Slovenian Roglic led by 90 seconds at the top of the Galibier and the former junior world ski jump champion showed no fear on the long fast descent to the finish to win by 73 seconds.
Rigoberto Uran finished second to take six bonus seconds in the close battle for yellow, with F room et a king four for his third place by pipping Romain Bardet to the line.
Three-time Tour winner Froome now leads by 27 seconds, with Colombian Uran and Frenchman Bardet tied for second place.
Froome, Uran and Bardet finished in the second group on the road, but Italian national champion Fabio Aru had been dropped before the top of the Galibier, conceding more than 30 seconds to lose his grip on second place overall.
Aru dropped down to fourth, 53 seconds off yellow.

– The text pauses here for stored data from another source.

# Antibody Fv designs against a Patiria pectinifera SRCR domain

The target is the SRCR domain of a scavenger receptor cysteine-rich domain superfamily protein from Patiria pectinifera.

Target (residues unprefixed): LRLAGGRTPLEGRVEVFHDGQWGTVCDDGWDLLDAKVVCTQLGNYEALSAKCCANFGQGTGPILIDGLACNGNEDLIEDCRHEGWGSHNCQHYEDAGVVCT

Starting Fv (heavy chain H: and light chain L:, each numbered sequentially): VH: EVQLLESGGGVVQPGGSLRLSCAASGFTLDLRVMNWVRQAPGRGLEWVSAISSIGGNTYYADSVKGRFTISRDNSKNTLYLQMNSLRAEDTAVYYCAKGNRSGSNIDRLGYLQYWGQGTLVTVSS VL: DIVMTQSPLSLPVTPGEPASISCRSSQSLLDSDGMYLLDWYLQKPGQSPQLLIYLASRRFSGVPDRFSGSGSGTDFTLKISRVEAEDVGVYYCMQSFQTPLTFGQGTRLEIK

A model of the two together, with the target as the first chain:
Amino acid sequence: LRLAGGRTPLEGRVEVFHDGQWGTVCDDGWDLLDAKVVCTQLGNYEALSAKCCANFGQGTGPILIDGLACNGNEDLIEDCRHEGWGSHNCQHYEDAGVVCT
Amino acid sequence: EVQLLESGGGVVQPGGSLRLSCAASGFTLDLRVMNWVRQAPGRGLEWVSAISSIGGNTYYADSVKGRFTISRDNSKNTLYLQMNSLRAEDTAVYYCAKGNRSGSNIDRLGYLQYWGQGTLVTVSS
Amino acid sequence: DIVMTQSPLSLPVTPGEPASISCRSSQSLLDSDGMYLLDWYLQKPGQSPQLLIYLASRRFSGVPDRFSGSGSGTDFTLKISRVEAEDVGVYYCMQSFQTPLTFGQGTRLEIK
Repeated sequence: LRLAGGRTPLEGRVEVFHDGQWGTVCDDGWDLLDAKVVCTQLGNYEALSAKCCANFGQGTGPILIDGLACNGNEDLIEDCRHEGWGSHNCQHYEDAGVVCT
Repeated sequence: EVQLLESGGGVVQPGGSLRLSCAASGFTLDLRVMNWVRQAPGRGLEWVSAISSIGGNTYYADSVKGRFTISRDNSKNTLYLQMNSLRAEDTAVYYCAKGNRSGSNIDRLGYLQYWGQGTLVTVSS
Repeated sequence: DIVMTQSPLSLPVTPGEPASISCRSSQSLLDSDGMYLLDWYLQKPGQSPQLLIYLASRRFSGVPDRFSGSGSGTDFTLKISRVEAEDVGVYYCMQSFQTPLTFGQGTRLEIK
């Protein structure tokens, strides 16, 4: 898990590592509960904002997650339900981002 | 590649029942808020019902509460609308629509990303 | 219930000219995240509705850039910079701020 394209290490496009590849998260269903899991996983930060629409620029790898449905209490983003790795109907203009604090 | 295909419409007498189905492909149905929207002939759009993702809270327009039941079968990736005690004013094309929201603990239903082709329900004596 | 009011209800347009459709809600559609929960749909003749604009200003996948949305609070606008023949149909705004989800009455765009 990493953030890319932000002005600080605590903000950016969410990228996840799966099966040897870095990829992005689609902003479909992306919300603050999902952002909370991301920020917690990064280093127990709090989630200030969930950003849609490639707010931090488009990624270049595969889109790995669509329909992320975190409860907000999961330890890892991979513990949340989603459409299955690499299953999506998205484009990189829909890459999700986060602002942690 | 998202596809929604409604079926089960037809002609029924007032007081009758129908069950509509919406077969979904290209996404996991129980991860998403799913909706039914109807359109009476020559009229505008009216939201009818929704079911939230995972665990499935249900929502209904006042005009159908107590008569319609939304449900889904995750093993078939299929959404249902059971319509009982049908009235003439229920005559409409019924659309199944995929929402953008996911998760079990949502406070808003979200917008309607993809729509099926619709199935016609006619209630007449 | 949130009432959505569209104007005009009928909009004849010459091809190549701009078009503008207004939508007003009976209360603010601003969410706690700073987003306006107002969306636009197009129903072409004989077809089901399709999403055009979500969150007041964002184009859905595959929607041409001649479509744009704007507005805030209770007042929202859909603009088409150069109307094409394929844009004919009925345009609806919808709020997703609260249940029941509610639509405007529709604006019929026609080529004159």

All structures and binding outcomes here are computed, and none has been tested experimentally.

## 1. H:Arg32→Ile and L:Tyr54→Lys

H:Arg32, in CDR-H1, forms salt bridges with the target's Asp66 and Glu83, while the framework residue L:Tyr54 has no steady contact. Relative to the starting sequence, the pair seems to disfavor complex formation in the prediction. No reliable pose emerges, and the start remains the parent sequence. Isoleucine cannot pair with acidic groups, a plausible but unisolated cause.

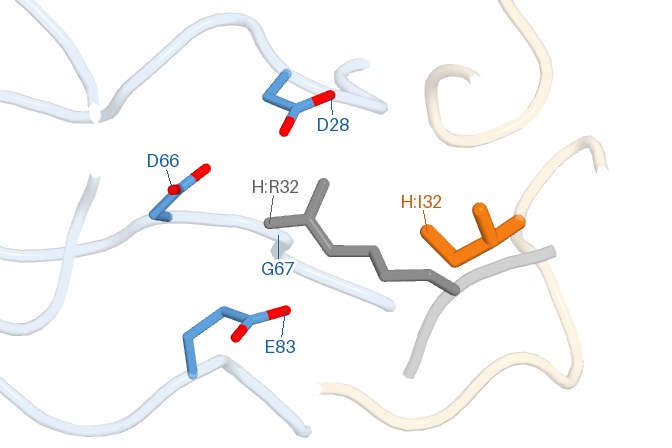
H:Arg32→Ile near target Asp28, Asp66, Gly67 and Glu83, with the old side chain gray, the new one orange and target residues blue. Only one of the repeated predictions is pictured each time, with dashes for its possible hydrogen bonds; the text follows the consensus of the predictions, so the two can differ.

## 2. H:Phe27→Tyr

Froome’s team-mate Mikel Landa sits fifth, while Irishman Dan Martin of Quick-Step Floors moved up one place to sixth with a battling performance 24 hours after he was caught out in crosswinds and gave up two spots in the general classification.
There had been major news early on the stage when Marcel Kittel, wearing the green jersey and winner of five stages in this Tour, was forced to abandon the race following a crash.
The German hit the deck in a crash that also brought down Warren Barguil in the polka-dot jersey and British national champion Steve Cummings, who both recovered.
Quick-Step Floors’ Kittel began the day with a 29-point lead over Australian Michael Matthews, but had already seen that cut to just nine as his Team Sunweb rival won the day’s intermediate sprint.
Kittel was not alone in abandoning on one of the toughest days of the entire Tour.
Frenchman Thibaut Pinot, a contender in previous years, also quit to leave his FDJ team with just three of their nine original riders left in the race.
British sprinter Dan McLay of Fortuneo-Oscaro abandoned on the Col du Telegraphe.